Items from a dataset
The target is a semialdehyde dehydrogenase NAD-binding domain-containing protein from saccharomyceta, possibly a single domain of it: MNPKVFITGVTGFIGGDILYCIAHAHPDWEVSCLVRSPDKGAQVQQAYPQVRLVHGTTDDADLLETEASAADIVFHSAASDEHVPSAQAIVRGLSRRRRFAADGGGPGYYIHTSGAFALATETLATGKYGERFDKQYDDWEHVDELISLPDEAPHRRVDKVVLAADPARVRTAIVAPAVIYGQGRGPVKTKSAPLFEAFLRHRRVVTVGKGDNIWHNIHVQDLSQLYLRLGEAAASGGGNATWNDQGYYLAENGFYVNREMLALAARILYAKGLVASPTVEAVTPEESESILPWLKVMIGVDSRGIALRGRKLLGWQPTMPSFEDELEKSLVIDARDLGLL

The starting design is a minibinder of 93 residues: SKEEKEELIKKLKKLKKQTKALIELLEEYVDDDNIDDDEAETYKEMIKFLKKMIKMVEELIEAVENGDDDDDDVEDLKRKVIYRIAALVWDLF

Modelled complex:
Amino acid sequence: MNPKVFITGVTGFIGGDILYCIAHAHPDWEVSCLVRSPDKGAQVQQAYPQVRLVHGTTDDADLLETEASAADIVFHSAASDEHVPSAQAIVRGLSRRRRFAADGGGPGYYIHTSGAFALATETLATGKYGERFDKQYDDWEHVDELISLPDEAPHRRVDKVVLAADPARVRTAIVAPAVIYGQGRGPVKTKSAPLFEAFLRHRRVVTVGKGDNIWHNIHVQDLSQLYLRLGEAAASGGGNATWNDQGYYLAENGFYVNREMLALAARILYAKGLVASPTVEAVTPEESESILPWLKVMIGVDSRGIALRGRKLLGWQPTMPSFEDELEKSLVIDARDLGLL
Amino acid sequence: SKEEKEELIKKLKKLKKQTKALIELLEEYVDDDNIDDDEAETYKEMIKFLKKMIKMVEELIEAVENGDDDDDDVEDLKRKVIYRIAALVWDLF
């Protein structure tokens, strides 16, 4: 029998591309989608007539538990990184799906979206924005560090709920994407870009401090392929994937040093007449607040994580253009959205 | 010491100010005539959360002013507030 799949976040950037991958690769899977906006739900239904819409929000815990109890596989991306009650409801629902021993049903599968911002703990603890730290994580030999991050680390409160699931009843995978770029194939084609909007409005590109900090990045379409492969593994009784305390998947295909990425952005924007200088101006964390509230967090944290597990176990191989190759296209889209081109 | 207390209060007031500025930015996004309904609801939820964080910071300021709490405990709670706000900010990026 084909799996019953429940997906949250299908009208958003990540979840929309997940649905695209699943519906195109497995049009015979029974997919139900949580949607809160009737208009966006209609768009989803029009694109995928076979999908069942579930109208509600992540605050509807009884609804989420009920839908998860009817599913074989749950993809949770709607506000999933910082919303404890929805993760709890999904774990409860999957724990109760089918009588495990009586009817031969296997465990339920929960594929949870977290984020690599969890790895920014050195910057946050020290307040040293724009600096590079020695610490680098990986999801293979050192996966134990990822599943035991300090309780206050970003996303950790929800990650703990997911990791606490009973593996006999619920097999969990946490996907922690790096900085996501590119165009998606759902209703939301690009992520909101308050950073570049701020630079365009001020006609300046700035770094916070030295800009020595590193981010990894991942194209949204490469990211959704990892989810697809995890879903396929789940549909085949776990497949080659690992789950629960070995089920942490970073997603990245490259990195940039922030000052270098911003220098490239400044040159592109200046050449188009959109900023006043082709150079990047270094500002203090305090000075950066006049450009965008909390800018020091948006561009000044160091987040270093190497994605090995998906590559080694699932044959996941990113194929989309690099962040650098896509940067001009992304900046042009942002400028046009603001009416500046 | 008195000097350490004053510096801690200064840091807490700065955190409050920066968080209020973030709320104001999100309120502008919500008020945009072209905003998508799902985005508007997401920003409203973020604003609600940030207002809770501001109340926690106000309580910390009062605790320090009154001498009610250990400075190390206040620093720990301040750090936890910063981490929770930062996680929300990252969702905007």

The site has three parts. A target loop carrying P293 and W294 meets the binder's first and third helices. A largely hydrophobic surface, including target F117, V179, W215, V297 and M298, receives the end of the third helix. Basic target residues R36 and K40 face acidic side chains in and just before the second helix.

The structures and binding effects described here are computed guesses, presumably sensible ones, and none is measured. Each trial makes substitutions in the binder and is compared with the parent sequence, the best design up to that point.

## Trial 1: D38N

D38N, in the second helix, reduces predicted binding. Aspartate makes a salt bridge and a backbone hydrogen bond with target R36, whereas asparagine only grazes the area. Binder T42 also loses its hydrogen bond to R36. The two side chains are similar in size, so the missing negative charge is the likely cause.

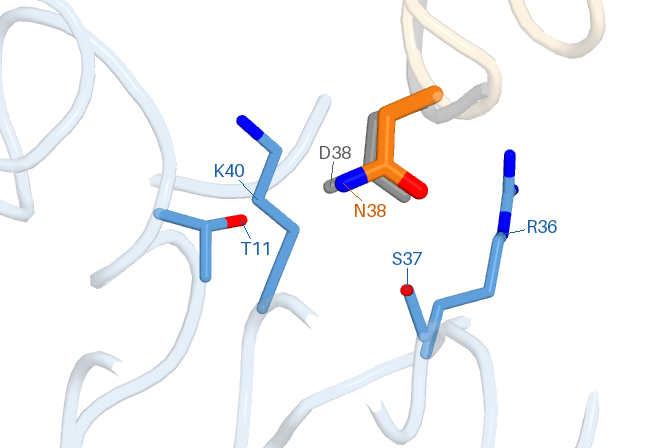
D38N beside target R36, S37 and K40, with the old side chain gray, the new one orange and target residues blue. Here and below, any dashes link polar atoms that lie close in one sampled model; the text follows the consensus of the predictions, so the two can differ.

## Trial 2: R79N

* [What to do]: With the line containing "D38N beside target" as the first and the last line above as the final one, copy those lines exactly and no others.

* [Task result]:
D38N beside target R36, S37 and K40, with the old side chain gray, the new one orange and target residues blue. Here and below, any dashes link polar atoms that lie close in one sampled model; the text follows the consensus of the predictions, so the two can differ.

## Trial 2: R79N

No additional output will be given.